━━━ DATA PROVIDED

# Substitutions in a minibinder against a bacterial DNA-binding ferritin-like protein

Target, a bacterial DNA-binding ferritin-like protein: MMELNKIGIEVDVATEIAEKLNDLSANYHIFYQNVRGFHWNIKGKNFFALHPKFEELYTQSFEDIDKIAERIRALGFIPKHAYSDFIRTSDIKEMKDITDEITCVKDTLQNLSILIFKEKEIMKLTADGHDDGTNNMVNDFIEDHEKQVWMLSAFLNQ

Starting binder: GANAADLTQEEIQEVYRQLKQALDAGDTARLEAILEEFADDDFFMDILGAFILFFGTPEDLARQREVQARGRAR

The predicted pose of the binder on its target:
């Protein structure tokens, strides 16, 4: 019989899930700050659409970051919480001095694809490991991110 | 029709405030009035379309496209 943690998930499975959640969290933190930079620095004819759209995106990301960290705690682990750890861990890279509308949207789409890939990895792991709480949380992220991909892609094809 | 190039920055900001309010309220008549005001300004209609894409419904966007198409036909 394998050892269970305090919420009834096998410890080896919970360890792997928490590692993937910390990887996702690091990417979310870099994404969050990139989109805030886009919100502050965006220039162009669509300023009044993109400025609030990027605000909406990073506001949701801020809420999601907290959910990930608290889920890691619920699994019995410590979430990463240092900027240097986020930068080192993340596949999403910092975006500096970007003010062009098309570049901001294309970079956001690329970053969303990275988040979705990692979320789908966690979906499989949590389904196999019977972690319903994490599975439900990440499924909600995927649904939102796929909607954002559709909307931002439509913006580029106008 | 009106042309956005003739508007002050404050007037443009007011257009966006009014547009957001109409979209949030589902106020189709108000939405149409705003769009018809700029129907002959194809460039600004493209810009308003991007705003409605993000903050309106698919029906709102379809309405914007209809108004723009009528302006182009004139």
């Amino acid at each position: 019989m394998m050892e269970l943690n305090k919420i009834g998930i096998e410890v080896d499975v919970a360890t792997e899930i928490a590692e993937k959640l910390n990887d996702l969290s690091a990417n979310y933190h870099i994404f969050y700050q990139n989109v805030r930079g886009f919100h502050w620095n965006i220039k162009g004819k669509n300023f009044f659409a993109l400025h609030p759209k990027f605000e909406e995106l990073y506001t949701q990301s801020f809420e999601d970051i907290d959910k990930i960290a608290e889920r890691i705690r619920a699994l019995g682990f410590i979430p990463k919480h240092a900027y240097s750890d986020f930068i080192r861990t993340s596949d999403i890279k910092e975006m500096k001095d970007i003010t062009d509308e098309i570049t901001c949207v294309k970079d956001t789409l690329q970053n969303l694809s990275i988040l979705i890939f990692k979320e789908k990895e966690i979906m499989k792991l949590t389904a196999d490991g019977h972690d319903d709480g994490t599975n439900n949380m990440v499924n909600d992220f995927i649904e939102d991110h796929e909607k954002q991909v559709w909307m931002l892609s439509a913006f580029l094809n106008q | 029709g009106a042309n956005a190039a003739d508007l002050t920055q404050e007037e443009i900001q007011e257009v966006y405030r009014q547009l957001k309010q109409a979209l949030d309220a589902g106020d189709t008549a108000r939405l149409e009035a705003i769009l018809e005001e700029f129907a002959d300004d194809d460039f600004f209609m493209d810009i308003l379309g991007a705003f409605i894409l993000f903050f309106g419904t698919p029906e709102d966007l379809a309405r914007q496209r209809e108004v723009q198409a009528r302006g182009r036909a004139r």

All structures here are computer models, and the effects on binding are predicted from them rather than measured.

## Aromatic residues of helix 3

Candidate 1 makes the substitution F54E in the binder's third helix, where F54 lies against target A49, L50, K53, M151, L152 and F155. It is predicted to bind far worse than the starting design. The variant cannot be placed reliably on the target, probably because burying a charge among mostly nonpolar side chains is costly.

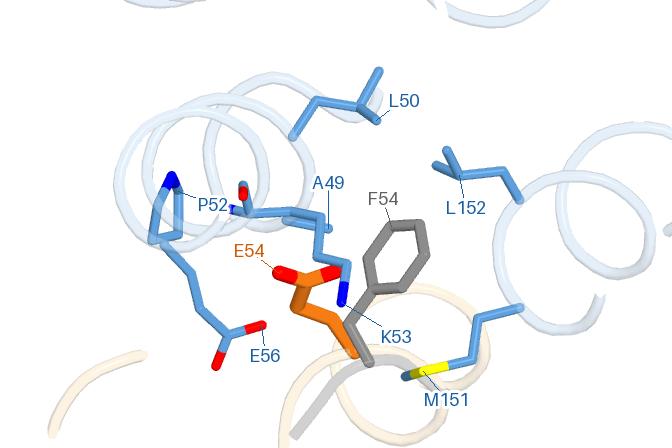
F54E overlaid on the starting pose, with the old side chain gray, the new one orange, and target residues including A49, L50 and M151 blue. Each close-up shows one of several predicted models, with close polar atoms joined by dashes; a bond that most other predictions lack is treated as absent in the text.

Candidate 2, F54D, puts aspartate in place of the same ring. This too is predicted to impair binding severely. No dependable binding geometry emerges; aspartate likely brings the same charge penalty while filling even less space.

━━━━━━

WORK TASK >>
Look above for the line holding "Target, a bacterial", then set down exactly that line and every line after it up to and including the line holding "The predicted pose", with nothing else.

RESPONSE TO THE TASK >>
Target, a bacterial DNA-binding ferritin-like protein: MMELNKIGIEVDVATEIAEKLNDLSANYHIFYQNVRGFHWNIKGKNFFALHPKFEELYTQSFEDIDKIAERIRALGFIPKHAYSDFIRTSDIKEMKDITDEITCVKDTLQNLSILIFKEKEIMKLTADGHDDGTNNMVNDFIEDHEKQVWMLSAFLNQ

Starting binder: GANAADLTQEEIQEVYRQLKQALDAGDTARLEAILEEFADDDFFMDILGAFILFFGTPEDLARQREVQARGRAR

The predicted pose of the binder on its target:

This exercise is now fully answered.